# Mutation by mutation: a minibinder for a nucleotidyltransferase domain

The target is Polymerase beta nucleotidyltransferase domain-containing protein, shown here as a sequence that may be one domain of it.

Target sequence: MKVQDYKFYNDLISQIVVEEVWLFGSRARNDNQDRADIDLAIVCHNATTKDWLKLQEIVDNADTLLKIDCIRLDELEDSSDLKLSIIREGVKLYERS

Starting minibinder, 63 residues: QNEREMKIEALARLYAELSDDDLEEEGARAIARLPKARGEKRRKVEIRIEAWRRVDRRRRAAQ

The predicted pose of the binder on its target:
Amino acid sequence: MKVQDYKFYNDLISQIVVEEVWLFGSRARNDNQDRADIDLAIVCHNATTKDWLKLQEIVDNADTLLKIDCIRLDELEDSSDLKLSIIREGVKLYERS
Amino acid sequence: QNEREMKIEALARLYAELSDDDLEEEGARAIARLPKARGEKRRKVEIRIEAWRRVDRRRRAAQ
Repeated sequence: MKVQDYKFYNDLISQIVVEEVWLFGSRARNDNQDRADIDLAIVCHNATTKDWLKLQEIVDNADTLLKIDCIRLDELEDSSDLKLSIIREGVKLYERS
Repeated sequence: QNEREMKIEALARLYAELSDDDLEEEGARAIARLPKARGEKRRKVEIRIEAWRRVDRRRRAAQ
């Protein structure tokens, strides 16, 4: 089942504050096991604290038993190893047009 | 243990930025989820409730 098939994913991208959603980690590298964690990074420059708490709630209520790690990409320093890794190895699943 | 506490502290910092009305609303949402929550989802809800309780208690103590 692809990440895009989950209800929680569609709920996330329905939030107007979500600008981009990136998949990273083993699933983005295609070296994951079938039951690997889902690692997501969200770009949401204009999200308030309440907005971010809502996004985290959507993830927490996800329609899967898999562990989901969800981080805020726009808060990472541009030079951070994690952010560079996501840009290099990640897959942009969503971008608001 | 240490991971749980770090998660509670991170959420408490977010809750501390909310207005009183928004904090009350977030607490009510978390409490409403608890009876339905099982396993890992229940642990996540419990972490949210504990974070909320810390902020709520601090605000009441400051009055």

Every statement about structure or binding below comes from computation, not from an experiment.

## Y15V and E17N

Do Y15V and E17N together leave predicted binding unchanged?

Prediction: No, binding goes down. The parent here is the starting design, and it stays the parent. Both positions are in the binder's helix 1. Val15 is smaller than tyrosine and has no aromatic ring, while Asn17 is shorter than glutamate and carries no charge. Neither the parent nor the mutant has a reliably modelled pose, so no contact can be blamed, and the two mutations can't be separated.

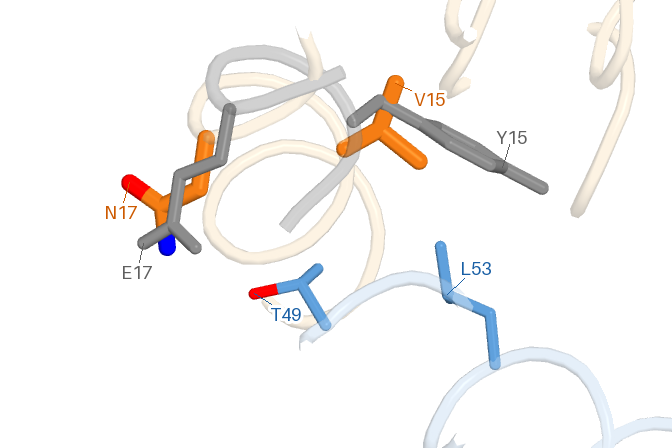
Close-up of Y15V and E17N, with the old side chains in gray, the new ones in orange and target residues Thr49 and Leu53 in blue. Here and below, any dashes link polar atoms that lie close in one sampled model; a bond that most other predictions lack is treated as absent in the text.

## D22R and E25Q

__Problem details__: Repeat, exactly and in full, all the material above except its pictures.

__Solution to the problem__:
# Mutation by mutation: a minibinder for a nucleotidyltransferase domain

The target is Polymerase beta nucleotidyltransferase domain-containing protein, shown here as a sequence that may be one domain of it.

Target sequence: MKVQDYKFYNDLISQIVVEEVWLFGSRARNDNQDRADIDLAIVCHNATTKDWLKLQEIVDNADTLLKIDCIRLDELEDSSDLKLSIIREGVKLYERS

Starting minibinder, 63 residues: QNEREMKIEALARLYAELSDDDLEEEGARAIARLPKARGEKRRKVEIRIEAWRRVDRRRRAAQ

The predicted pose of the binder on its target:
Amino acid sequence: MKVQDYKFYNDLISQIVVEEVWLFGSRARNDNQDRADIDLAIVCHNATTKDWLKLQEIVDNADTLLKIDCIRLDELEDSSDLKLSIIREGVKLYERS
Amino acid sequence: QNEREMKIEALARLYAELSDDDLEEEGARAIARLPKARGEKRRKVEIRIEAWRRVDRRRRAAQ
Repeated sequence: MKVQDYKFYNDLISQIVVEEVWLFGSRARNDNQDRADIDLAIVCHNATTKDWLKLQEIVDNADTLLKIDCIRLDELEDSSDLKLSIIREGVKLYERS
Repeated sequence: QNEREMKIEALARLYAELSDDDLEEEGARAIARLPKARGEKRRKVEIRIEAWRRVDRRRRAAQ
């Protein structure tokens, strides 16, 4: 089942504050096991604290038993190893047009 | 243990930025989820409730 098939994913991208959603980690590298964690990074420059708490709630209520790690990409320093890794190895699943 | 506490502290910092009305609303949402929550989802809800309780208690103590 692809990440895009989950209800929680569609709920996330329905939030107007979500600008981009990136998949990273083993699933983005295609070296994951079938039951690997889902690692997501969200770009949401204009999200308030309440907005971010809502996004985290959507993830927490996800329609899967898999562990989901969800981080805020726009808060990472541009030079951070994690952010560079996501840009290099990640897959942009969503971008608001 | 240490991971749980770090998660509670991170959420408490977010809750501390909310207005009183928004904090009350977030607490009510978390409490409403608890009876339905099982396993890992229940642990996540419990972490949210504990974070909320810390902020709520601090605000009441400051009055």

Every statement about structure or binding below comes from computation, not from an experiment.

## Y15V and E17N

Do Y15V and E17N together leave predicted binding unchanged?

Prediction: No, binding goes down. The parent here is the starting design, and it stays the parent. Both positions are in the binder's helix 1. Val15 is smaller than tyrosine and has no aromatic ring, while Asn17 is shorter than glutamate and carries no charge. Neither the parent nor the mutant has a reliably modelled pose, so no contact can be blamed, and the two mutations can't be separated.

Close-up of Y15V and E17N, with the old side chains in gray, the new ones in orange and target residues Thr49 and Leu53 in blue. Here and below, any dashes link polar atoms that lie close in one sampled model; a bond that most other predictions lack is treated as absent in the text.

## D22R and E25Q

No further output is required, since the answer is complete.